▶ [THE PROBLEM]
What is needed is every line of the data that includes the word "from". Please copy each one.

▶ [RECORDS FOR PROCESSING]
>>
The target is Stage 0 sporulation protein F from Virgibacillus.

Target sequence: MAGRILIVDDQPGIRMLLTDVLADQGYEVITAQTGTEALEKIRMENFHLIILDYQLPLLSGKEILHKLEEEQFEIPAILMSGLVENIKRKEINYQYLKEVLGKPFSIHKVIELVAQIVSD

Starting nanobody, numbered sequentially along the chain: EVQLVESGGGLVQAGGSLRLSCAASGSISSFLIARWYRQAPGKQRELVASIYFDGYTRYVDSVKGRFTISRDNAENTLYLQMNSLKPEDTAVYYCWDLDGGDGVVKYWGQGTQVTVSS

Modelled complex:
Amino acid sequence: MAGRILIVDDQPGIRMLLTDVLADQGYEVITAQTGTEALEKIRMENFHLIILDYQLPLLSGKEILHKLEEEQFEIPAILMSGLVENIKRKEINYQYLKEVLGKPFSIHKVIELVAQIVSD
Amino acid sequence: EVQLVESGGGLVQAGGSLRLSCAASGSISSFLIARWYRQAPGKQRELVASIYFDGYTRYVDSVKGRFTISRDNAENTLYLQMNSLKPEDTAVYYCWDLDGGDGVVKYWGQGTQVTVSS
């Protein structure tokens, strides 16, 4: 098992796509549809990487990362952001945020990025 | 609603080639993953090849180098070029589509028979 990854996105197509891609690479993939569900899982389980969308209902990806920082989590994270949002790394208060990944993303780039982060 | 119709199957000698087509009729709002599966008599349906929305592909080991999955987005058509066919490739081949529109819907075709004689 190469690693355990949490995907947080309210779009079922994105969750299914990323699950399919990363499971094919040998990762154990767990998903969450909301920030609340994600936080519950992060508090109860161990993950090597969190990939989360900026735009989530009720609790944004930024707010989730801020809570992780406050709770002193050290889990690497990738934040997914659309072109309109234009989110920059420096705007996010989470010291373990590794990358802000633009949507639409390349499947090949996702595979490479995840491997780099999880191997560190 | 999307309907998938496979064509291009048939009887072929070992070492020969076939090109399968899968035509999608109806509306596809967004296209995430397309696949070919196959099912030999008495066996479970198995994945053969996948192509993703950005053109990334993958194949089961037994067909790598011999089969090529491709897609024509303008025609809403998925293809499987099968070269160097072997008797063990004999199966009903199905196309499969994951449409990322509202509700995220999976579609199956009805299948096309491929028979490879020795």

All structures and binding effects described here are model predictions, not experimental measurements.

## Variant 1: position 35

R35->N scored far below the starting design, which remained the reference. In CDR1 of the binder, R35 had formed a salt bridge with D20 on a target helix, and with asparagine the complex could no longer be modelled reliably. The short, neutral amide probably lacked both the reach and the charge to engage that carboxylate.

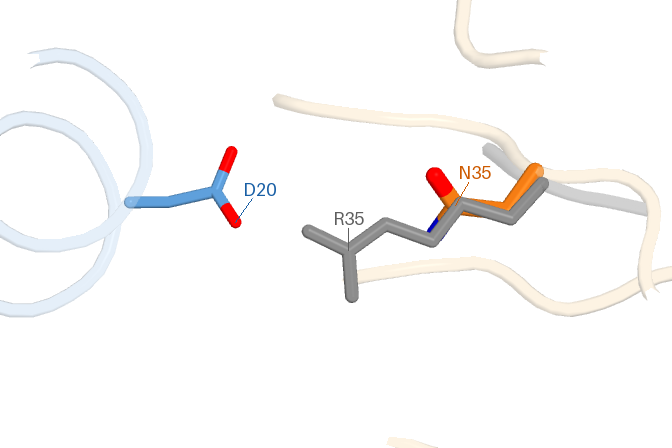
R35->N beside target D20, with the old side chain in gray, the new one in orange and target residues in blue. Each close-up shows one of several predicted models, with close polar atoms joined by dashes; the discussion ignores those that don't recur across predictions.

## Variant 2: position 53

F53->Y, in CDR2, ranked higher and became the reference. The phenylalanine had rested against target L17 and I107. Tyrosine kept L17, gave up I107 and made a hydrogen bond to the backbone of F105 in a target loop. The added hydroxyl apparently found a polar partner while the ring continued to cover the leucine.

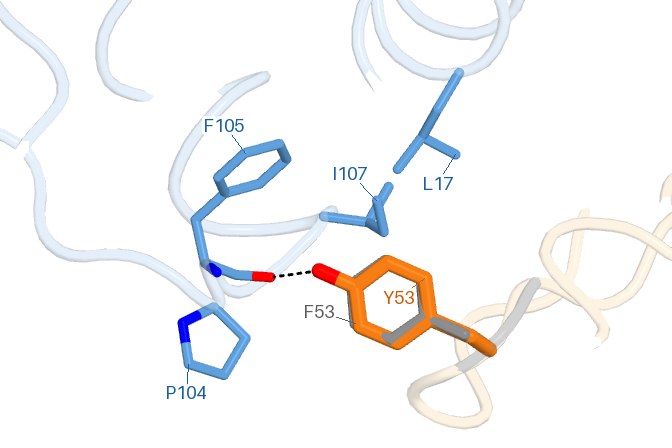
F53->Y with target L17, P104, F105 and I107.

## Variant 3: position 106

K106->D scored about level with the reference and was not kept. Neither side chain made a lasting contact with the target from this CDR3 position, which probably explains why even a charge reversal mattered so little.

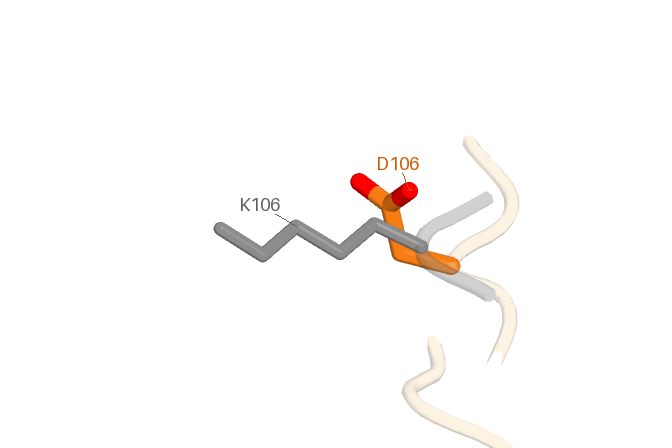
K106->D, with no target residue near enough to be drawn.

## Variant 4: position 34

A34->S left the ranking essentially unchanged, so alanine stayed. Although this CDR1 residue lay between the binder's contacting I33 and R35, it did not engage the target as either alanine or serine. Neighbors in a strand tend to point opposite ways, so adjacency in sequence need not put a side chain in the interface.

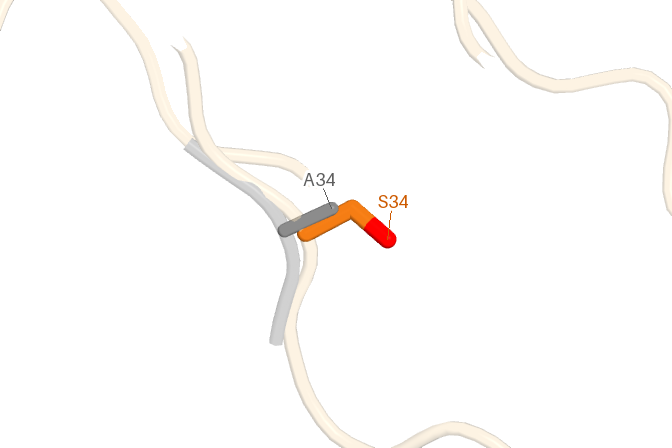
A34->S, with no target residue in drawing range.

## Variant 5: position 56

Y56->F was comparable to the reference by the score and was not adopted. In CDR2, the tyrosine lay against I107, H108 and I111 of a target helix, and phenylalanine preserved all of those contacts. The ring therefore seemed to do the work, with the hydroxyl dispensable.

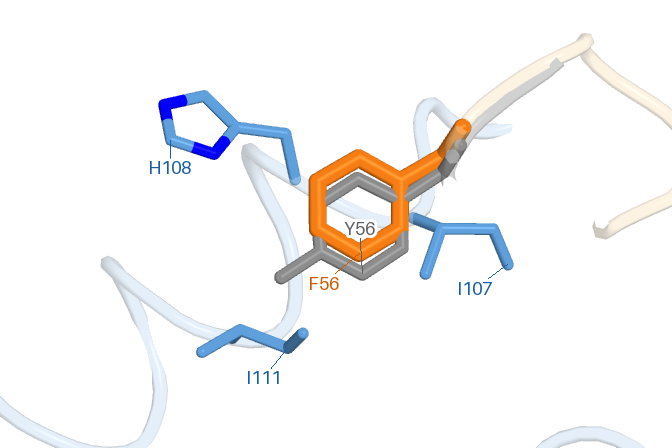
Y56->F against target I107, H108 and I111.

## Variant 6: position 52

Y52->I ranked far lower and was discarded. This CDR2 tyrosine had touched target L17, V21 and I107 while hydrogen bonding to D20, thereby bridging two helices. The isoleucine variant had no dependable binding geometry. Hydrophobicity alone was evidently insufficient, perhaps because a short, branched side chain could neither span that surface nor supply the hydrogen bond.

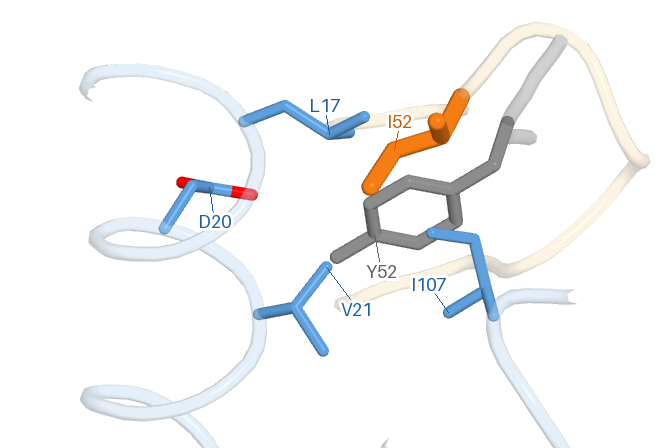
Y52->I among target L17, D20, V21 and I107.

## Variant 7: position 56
<<
▶ [WRITTEN RESPONSE]
The target is Stage 0 sporulation protein F from Virgibacillus.
K106->D scored about level with the reference and was not kept. Neither side chain made a lasting contact with the target from this CDR3 position, which probably explains why even a charge reversal mattered so little.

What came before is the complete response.